Bermuda’s embattled PXRE Group Ltd. announced a net loss – before convertible preferred share dividends – of $7.2 million for the first quarter of 2007 compared to net income – before convertible preferred share dividends – of $41.6 million for the first quarter of 2006. “On a fully diluted basis, book value per share decreased during the quarter by $0.11 to $6.30 at March 31, 2007,” said the announcement.
It also explained that “virtually all of the policies written by the Company in 2006 expired as of December 31, 2006 and PXRE did not underwrite any new reinsurance contracts during the first quarter of 2007.”
PXRE has been in financial trouble (and essentially in run off) for over a year, mainly due to losses from the hurricanes of 2005 (See IJ web site Sept. 20, 2005, May 11, Feb. 20 & Feb.17, 2006). Earlier this year it agreed to a merger with the Argonaut Group to form a combined entity that will do business as Argo Group International Holdings Limited (See IJ web site March 15).
Commenting on the earnings announcement, President and CEO, Jeffrey L. Radke indicated: “The most significant events to occur this quarter were the conclusion of our strategic process with the agreement to merge with Argonaut Group, Inc. and the formation of Peleus Reinsurance Ltd., our newly established “A-” rated Bermuda platform.
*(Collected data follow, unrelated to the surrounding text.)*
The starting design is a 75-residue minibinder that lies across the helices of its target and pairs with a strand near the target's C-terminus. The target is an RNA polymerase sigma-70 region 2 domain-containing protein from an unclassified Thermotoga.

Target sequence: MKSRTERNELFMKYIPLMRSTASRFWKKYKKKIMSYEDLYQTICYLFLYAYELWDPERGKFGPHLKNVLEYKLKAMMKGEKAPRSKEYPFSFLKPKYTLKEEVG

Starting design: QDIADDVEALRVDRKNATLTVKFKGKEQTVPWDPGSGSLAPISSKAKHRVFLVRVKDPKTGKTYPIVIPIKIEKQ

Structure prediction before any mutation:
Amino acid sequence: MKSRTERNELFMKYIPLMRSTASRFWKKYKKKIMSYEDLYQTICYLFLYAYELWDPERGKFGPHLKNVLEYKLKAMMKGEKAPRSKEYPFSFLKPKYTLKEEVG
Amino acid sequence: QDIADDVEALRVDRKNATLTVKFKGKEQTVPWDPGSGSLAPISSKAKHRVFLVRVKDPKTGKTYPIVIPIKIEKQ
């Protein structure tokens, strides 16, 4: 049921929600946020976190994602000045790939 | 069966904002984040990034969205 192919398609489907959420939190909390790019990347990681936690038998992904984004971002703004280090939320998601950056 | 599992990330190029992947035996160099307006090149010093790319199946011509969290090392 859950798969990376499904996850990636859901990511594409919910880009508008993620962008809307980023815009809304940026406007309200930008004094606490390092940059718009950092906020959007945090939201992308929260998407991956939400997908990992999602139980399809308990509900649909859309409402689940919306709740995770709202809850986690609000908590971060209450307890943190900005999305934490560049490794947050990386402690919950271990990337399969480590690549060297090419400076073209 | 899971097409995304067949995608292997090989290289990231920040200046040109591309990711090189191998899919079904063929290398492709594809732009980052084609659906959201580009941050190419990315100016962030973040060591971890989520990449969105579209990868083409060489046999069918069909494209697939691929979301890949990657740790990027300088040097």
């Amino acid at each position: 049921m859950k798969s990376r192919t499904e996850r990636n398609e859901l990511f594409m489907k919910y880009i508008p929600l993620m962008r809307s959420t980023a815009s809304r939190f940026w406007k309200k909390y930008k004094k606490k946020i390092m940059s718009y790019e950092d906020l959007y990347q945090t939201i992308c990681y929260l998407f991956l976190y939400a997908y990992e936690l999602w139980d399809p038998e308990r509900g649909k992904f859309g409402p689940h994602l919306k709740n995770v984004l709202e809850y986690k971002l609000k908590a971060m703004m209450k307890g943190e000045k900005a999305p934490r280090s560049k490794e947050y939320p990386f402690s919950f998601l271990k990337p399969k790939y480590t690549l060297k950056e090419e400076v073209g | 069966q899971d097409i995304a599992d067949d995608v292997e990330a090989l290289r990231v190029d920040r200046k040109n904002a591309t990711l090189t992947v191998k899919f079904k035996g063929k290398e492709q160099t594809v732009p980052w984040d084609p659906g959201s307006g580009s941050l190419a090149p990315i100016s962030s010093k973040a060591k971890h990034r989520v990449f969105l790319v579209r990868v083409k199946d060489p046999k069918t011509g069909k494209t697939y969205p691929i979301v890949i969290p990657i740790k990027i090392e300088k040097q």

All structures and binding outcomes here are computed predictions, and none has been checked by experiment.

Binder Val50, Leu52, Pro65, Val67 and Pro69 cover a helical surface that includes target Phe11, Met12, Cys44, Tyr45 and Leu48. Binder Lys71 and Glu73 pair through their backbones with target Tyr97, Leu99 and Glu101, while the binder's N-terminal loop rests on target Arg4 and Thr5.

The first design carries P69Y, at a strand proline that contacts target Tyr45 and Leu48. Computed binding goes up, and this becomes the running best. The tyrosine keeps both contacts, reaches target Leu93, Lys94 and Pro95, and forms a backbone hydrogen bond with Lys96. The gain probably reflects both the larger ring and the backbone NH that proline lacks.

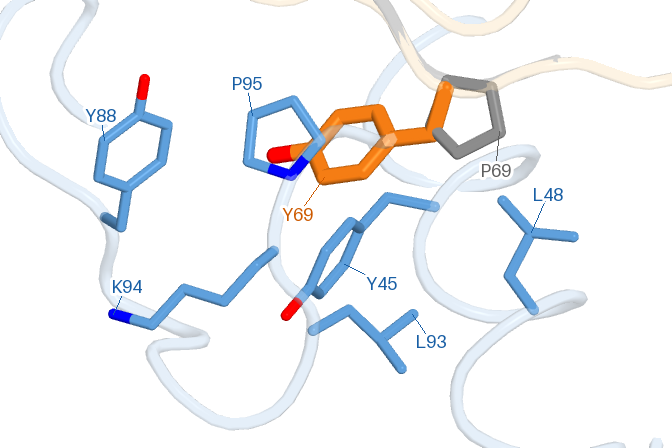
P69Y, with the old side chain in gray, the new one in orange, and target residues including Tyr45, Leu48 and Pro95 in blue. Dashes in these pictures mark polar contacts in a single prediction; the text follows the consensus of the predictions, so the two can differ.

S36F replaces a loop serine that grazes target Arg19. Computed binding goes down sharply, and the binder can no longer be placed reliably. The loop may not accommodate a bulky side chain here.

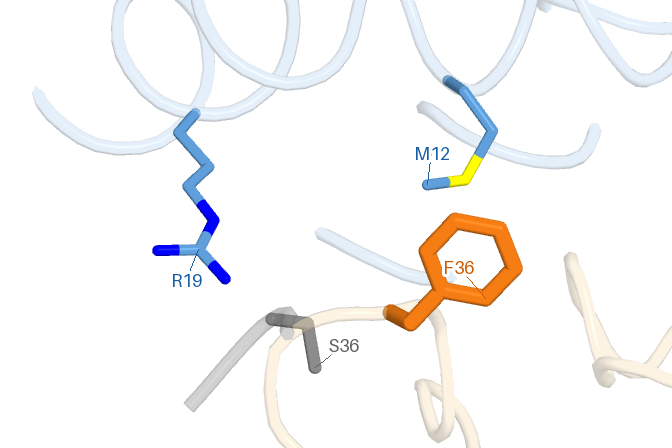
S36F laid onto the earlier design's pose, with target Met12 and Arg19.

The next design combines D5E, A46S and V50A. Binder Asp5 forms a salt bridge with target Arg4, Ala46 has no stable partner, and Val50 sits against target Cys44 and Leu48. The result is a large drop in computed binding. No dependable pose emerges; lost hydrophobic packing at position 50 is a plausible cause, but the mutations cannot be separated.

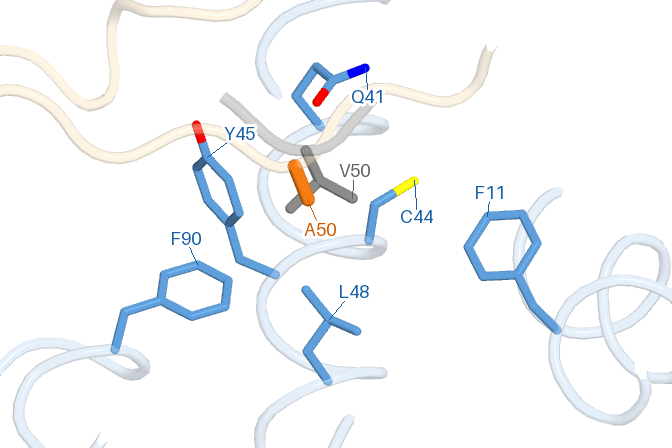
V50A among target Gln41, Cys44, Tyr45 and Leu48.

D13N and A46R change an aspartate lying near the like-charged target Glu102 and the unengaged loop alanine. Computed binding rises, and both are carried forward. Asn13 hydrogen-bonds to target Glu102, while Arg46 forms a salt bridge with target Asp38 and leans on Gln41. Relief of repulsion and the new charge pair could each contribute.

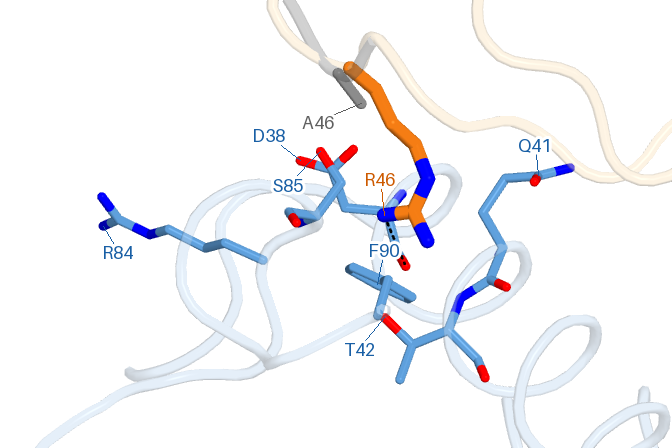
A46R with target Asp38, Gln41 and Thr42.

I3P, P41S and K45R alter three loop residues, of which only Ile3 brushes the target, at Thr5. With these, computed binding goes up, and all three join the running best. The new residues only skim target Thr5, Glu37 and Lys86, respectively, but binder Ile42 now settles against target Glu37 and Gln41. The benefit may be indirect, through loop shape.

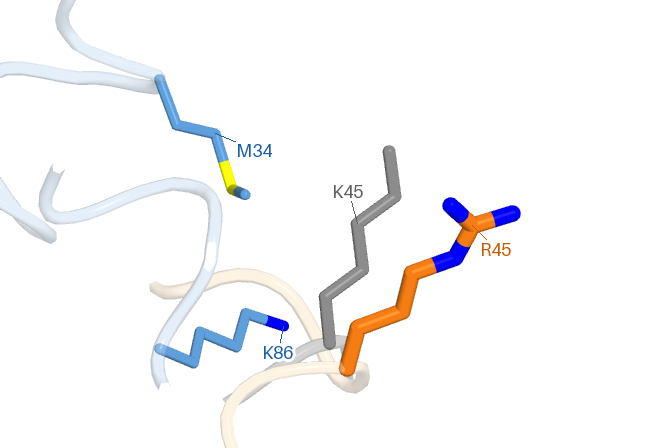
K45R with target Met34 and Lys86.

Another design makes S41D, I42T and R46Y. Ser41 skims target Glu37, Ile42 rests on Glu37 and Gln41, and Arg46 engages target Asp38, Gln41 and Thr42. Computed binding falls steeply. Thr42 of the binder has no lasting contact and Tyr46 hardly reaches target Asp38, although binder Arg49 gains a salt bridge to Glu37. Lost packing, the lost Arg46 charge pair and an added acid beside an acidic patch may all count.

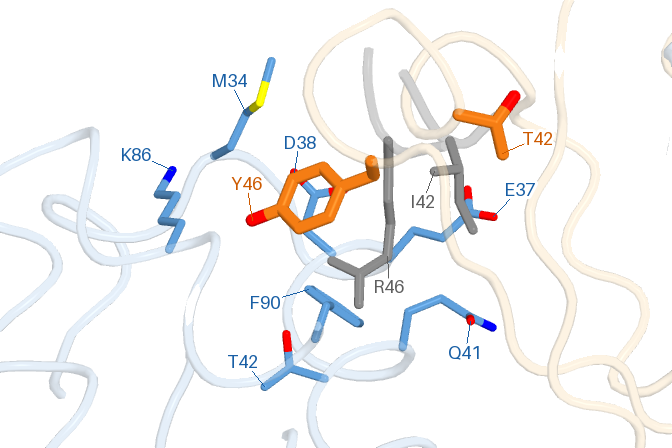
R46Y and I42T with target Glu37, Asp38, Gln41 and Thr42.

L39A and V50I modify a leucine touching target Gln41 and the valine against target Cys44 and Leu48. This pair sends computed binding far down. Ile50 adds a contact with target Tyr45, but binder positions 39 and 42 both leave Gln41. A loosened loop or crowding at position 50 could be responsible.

“The merger process is proceeding and we have now made the required regulatory filings with the various state insurance departments and have filed a preliminary registration statement and joint proxy with the Securities & Exchange Commission. We currently expect the merger to close in the third quarter of 2007. Peleus Re has commenced operations and we expect to begin to underwrite a small and controlled book of property reinsurance business during the upcoming June and July renewals.”